◆ ASSIGNMENT
Using the entries below, show all lines with the string "MTEEQLAVRVYARFLSLVRDRGAESPGDLRRTWREVAAWARRQGPSEETIEVARRILREYPEFDEALR".

Stored data
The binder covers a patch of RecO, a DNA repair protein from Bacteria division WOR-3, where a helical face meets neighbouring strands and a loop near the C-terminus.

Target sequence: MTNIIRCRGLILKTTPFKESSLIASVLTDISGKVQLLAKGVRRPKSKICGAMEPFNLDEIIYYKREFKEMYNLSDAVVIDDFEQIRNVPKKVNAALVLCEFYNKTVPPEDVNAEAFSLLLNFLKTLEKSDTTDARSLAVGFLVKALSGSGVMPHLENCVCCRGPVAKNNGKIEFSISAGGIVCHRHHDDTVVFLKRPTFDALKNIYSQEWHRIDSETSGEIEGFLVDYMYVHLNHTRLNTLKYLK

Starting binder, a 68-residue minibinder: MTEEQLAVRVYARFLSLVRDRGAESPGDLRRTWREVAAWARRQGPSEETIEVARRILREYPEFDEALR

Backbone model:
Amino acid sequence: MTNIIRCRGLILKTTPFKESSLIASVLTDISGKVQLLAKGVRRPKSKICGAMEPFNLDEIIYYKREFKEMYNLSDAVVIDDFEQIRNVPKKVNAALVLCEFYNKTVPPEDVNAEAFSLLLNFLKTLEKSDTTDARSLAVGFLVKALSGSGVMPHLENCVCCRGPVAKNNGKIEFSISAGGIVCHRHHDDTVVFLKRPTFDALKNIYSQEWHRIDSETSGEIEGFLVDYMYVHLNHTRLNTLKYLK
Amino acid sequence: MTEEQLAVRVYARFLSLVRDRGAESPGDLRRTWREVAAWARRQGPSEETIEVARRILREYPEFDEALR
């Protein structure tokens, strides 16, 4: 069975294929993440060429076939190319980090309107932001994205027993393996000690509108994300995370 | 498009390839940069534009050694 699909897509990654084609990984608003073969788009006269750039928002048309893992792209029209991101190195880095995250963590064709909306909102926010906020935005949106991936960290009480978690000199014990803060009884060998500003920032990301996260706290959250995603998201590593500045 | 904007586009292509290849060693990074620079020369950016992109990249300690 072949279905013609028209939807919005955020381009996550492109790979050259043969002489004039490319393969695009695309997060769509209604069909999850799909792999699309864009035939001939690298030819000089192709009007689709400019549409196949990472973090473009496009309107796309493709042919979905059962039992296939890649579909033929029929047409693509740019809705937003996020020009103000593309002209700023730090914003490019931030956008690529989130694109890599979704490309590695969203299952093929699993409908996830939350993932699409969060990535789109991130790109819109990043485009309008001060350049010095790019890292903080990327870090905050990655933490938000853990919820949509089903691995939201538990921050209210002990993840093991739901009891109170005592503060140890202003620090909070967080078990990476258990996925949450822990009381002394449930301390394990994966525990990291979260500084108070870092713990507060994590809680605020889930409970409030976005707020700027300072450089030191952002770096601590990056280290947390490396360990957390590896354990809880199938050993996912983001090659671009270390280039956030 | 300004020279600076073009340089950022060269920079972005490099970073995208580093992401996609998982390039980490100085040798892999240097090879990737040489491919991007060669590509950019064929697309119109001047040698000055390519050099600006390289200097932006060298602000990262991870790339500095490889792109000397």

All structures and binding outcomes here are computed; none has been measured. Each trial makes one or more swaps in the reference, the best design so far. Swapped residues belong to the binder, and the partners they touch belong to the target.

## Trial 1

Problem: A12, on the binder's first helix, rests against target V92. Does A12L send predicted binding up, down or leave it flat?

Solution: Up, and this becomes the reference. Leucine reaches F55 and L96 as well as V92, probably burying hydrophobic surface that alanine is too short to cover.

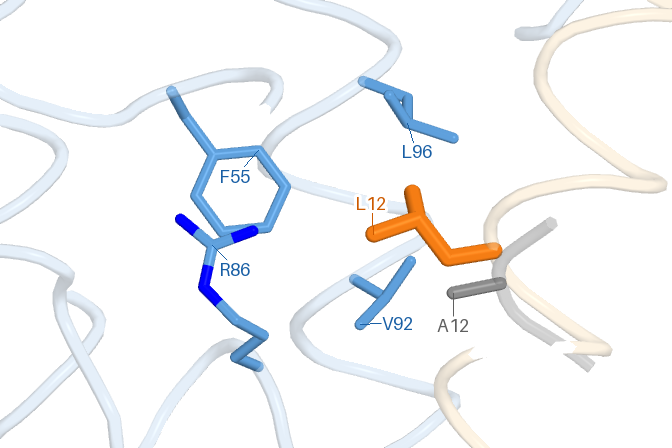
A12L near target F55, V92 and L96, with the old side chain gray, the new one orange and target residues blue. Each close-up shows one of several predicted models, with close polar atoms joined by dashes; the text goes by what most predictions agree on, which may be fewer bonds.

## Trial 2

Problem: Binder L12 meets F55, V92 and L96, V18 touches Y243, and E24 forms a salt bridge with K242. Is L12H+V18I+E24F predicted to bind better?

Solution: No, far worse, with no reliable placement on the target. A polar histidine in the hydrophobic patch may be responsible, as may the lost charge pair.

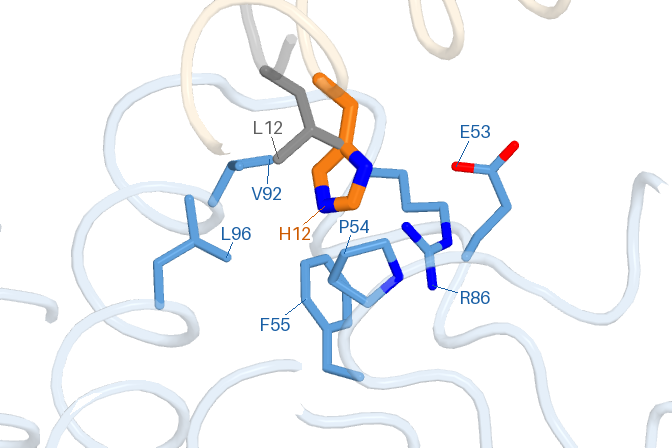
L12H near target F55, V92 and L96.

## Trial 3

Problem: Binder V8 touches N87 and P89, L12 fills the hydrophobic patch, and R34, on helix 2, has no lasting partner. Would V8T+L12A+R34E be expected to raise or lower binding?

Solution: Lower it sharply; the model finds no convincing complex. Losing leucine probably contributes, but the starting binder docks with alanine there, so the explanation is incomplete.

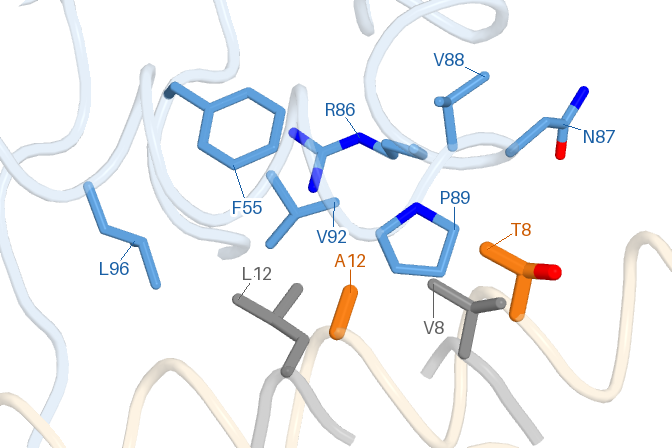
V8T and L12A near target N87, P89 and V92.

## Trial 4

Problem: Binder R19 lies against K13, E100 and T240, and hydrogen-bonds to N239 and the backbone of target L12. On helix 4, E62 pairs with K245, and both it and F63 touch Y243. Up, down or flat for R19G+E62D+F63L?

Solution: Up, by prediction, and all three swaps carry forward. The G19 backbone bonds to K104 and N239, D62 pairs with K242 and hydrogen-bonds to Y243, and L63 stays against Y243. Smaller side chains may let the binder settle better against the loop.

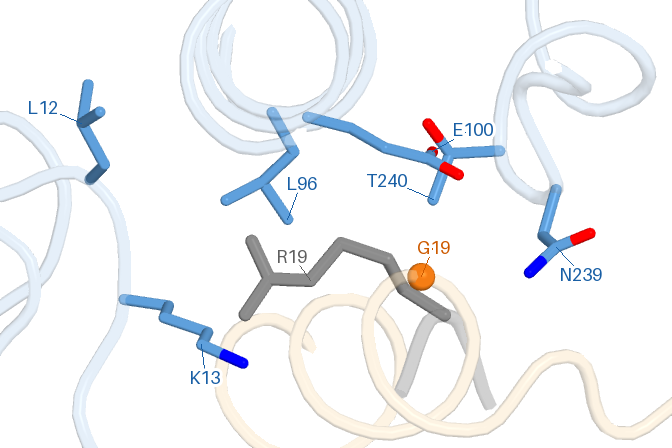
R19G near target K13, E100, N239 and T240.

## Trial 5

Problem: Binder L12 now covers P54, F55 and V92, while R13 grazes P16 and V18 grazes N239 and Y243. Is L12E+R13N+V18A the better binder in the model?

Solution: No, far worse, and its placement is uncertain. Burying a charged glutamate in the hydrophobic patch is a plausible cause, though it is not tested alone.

◆ ANSWER TO THIS EXERCISE
Starting binder, a 68-residue minibinder: MTEEQLAVRVYARFLSLVRDRGAESPGDLRRTWREVAAWARRQGPSEETIEVARRILREYPEFDEALR
Amino acid sequence: MTEEQLAVRVYARFLSLVRDRGAESPGDLRRTWREVAAWARRQGPSEETIEVARRILREYPEFDEALR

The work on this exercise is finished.